West Fargo starts flood preparationsWest Fargo officials are making initial preparations for spring flooding, but don’t anticipate problems with the Sheyenne River or the diversion that surrounds the western edge of the city.
West Fargo officials are making initial preparations for spring flooding, but don’t anticipate problems with the Sheyenne River or the diversion that surrounds the western edge of the city.
“Everything looks really good,” even though conditions are similar to last year, Public Works Director Barry Johnson said. “We just want to stay ahead of the game and keep everyone informed.”
The Sheyenne Diversion worked effectively in protecting the city during the 2009 flood, Mayor Rich Mattern said during Monday’s City Commission meeting.
This year, Mattern and other city officials want to improve communication with residents about what’s being done to prepare for and protect against potential floodwaters.
City leaders plan to host two public meetings for West Fargo residents north and south of Interstate 94 to inform the two groups about flood preparations and answer questions.
Land north of I-94 in West Fargo is protected by the diversion against a 500-year flood; land to the south is protected against a 100-year flood, City Administrator Jim Brownlee said.
The specific dates of the public meetings have not been scheduled, but are planned for March.
“We want to be proactive with trying to get the word out,” Mattern said.
West Fargo is also coordinating with neighborhoods – specifically along the river and the diversion – to increase communication and monitoring of water levels this spring, Johnson told the commissioners.

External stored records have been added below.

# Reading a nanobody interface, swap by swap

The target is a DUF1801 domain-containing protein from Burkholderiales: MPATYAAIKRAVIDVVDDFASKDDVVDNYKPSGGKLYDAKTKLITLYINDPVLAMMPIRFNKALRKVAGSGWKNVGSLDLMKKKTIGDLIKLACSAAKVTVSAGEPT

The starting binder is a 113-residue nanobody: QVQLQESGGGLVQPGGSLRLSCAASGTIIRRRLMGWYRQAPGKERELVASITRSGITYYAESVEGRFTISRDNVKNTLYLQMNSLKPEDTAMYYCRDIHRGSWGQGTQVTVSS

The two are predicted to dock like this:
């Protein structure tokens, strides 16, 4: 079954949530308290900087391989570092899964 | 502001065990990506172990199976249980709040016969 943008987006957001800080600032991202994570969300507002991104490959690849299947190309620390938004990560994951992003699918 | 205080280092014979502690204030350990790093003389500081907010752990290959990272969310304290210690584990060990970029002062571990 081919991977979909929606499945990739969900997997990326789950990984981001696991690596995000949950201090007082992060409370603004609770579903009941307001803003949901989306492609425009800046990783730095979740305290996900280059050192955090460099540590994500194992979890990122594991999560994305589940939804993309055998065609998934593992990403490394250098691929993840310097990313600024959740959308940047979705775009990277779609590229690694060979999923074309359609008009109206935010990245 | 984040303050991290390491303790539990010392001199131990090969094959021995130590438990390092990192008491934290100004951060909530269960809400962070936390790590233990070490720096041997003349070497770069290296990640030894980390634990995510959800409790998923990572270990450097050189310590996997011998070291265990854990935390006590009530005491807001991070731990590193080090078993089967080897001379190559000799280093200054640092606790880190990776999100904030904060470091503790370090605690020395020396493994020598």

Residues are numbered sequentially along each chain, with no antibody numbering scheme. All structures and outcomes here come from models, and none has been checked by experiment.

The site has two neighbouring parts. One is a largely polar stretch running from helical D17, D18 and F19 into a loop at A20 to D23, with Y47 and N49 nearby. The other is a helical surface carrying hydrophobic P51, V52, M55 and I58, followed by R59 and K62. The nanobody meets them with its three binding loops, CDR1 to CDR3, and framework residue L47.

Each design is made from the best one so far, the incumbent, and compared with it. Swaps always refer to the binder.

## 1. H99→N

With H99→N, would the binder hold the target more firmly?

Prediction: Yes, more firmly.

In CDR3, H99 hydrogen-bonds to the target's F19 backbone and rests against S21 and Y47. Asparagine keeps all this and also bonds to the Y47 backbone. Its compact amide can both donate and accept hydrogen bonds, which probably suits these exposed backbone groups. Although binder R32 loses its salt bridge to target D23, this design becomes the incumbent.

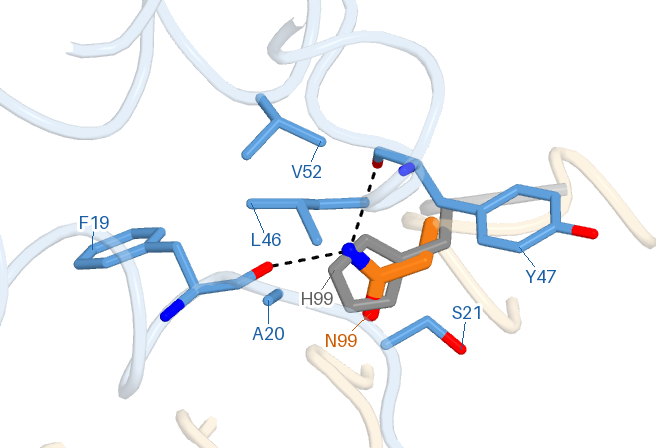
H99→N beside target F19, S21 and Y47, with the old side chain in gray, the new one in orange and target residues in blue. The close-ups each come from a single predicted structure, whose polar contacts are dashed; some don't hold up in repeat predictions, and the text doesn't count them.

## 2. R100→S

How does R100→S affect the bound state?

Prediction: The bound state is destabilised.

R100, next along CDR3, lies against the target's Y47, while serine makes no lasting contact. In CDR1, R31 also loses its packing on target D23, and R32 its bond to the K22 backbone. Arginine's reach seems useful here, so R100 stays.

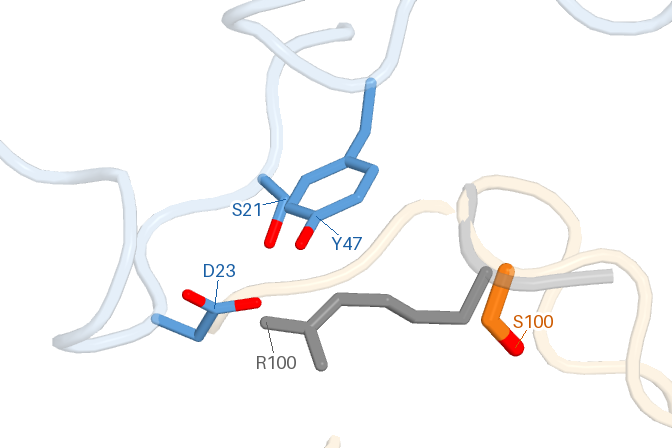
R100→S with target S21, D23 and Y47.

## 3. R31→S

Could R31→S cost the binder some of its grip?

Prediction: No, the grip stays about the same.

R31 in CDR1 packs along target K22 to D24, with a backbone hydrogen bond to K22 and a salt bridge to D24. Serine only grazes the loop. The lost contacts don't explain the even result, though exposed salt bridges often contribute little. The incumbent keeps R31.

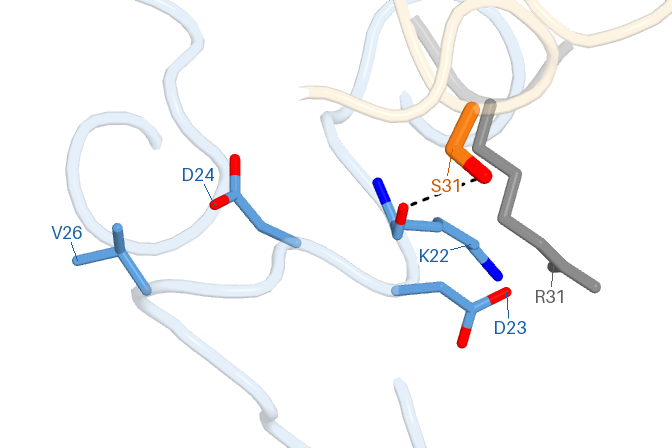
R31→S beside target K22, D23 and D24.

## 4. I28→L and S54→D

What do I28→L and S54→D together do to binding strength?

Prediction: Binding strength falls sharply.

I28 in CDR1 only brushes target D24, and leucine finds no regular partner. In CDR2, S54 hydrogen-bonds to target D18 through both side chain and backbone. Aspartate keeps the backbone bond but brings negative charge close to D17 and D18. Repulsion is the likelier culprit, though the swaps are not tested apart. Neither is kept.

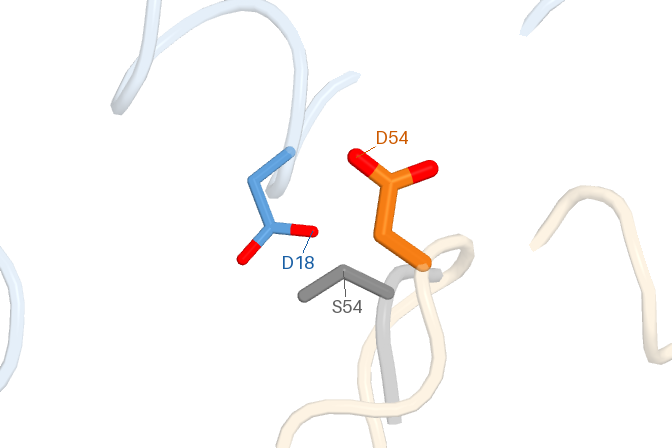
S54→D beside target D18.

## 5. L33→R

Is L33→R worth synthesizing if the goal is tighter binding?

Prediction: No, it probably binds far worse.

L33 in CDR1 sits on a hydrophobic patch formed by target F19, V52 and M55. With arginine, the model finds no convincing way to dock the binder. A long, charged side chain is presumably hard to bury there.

Officials are also lining up contractors and equipment in case there are ice jams in the waterways that could contribute to potential flooding, Brownlee said.
Meanwhile, pumps are being arranged on the interior of the diversion to help drain ponds that can accumulate as snow melts in open fields.
And, the city will have about 10,000 sandbags on hand, as typically happens every year because of the Army Corps of Engineers’ requirements for the diversion, Johnson said.
Mattern said he’s heard rumors from concerned residents that the diversion was broken or damaged, but that’s not the case.
“There is absolutely nothing wrong structurally with the diversion, with the integrity of it,” City Engineer Kevin Bucholz agreed.
Because the Sheyenne Diversion is often used more than once each year, maintenance and upkeep of the diversion is typical, such as removing debris from the diversion’s interior, Johnson said.